Common Adduct and Fragment Ions in Mass Spectrometry

May 27, 2022

by Sarah Srokosz, Marketing Communications Specialist, ACD/Labs

Interpreting the pattern of lines on a mass spectrum may feel overwhelming at first glance. However, with a little background knowledge of the theory behind mass spectrometry techniques, you can begin to recognize what to look for in your mass spectrum and obtain the information you need. And while this desired information you are hoping to obtain from your MS data may differ from the next person, the underlying principles are the same.

Common Adduct and Fragment 6Ions in Mass Spectrometry

How Ionization Source Impacts Interpretation of Mass Spectra

One piece of information that is crucial to interpreting any mass spectrum is the ionization source used to record it. You’ll see why this is important later, but first you should know that mass spectrometry ionization sources can be divided into 2 categories: hard ionization sources and soft ionization sources.

MS Data from Hard Ionization Sources

Hard ionization sources impart a lot of excess energy on the sample molecules during the ionization process, resulting in fragmentation. With mass spectra from hard ionization sources, the molecular ion (M⁺) peak is relatively small and may not even be observed. The most commonly encountered hard ionization source is electron impact (EI).
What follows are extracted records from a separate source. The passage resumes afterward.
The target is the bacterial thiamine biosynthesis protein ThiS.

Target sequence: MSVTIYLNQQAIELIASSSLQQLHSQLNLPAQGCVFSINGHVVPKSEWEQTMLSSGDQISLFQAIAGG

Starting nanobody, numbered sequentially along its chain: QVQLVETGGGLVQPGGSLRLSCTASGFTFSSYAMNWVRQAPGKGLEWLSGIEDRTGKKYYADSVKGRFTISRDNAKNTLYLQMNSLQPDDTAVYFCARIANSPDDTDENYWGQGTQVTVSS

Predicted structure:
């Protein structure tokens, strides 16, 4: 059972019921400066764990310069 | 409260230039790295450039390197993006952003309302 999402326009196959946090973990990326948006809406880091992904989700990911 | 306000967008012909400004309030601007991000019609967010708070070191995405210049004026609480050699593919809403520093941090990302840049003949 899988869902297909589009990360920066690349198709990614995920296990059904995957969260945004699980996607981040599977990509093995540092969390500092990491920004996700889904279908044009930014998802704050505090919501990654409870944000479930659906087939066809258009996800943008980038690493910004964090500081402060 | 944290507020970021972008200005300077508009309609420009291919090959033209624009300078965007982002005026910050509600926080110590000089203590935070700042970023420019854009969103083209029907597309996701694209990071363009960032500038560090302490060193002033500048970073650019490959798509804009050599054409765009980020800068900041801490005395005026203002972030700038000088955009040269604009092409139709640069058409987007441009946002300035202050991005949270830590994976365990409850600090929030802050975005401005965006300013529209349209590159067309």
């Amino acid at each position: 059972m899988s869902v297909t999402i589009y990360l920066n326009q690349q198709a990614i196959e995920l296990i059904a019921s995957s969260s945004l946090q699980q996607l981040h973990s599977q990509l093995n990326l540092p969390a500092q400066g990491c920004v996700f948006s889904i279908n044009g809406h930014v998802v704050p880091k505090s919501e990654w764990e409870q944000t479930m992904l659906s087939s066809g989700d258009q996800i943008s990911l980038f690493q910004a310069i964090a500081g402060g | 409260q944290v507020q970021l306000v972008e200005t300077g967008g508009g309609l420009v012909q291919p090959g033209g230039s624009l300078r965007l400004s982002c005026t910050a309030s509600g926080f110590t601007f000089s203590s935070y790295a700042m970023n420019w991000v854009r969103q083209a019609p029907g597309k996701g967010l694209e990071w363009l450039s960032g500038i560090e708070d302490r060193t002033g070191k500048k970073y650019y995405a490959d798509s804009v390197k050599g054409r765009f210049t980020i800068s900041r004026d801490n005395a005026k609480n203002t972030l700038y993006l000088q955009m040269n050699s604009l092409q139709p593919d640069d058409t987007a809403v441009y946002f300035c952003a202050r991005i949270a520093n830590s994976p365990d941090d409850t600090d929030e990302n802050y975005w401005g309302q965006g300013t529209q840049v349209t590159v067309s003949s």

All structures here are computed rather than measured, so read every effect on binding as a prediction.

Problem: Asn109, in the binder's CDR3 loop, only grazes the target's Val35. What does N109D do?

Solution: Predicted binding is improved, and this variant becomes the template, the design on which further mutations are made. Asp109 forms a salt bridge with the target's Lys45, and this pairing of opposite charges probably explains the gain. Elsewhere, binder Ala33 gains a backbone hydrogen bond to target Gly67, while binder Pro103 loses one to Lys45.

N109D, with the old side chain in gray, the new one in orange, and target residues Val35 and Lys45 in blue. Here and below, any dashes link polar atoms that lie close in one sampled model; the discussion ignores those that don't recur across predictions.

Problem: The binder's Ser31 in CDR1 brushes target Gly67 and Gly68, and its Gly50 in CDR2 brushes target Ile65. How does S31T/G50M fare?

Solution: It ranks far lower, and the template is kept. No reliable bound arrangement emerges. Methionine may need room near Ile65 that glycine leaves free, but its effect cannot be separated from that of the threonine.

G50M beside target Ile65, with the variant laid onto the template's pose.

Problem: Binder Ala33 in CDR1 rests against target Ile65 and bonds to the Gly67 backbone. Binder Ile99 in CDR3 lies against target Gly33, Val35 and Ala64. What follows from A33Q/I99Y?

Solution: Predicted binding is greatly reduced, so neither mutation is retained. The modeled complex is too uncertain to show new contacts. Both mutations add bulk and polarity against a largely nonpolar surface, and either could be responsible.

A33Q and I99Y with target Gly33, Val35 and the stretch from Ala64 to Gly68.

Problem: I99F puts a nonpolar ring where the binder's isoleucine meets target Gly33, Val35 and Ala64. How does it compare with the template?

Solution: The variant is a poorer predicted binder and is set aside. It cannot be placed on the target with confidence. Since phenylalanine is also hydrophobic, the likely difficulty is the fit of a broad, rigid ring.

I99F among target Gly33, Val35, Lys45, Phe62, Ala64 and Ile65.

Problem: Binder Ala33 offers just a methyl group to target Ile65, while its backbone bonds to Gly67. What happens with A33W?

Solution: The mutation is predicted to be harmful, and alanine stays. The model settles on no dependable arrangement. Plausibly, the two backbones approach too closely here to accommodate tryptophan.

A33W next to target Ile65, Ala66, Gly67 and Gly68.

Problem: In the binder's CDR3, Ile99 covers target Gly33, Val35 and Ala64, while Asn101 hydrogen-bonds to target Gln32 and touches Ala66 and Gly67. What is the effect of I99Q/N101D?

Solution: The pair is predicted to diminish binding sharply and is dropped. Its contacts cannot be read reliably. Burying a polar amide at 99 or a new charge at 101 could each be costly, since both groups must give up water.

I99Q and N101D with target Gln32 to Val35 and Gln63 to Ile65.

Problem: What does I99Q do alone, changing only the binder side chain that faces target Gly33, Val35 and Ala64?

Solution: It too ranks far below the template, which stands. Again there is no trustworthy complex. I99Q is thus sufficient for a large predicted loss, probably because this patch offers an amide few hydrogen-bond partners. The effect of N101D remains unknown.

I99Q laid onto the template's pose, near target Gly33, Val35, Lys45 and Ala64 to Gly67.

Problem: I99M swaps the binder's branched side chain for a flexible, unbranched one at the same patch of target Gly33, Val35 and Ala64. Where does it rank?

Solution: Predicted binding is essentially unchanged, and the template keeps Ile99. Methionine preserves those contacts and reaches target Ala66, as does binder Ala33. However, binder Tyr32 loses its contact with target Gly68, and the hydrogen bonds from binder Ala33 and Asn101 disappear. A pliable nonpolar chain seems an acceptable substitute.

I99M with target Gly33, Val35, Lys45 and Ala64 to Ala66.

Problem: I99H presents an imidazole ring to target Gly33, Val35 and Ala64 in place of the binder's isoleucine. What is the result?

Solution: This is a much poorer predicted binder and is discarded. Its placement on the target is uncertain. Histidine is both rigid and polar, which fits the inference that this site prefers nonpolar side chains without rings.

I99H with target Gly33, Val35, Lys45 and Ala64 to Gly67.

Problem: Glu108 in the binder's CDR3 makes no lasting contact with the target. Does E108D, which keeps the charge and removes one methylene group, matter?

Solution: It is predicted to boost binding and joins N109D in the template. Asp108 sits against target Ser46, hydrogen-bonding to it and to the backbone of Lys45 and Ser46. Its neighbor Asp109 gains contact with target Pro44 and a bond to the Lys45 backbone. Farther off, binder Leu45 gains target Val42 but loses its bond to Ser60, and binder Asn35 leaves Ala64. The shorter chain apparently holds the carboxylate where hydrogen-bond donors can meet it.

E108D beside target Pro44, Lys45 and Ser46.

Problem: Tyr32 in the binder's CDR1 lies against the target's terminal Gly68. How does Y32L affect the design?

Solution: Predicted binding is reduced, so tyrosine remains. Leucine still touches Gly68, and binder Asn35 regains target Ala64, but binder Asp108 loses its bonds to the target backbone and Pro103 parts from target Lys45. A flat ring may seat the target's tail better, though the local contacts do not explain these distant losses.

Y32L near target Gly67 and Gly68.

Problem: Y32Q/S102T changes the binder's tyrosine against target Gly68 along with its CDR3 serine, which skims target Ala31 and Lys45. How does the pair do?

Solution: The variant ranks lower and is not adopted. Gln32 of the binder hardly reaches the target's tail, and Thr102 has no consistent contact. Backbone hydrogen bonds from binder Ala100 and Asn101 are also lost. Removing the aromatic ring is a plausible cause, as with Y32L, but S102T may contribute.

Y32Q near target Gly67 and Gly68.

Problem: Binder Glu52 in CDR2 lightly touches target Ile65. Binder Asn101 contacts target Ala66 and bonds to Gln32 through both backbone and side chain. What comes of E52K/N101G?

MS Data from Soft Ionization Sources

Soft ionization sources ionize the sample with significantly less excess energy, resulting in little fragmentation and a larger M⁺ peak. Soft ionization sources include chemical ionization (CI), electrospray ionization (EI), atmospheric pressure chemical ionization (APCI), and matrix assisted laser desorption and ionization (MALDI).

Fragmentation Patterns Give Structural Information about the Sample

The fragmentation of a molecule in a mass spectrometer depends on the stability of the molecular ion relative to that of the fragment. Because of this, the fragmentation pattern of a molecule is reproducible, and contains valuable information about its chemical structure.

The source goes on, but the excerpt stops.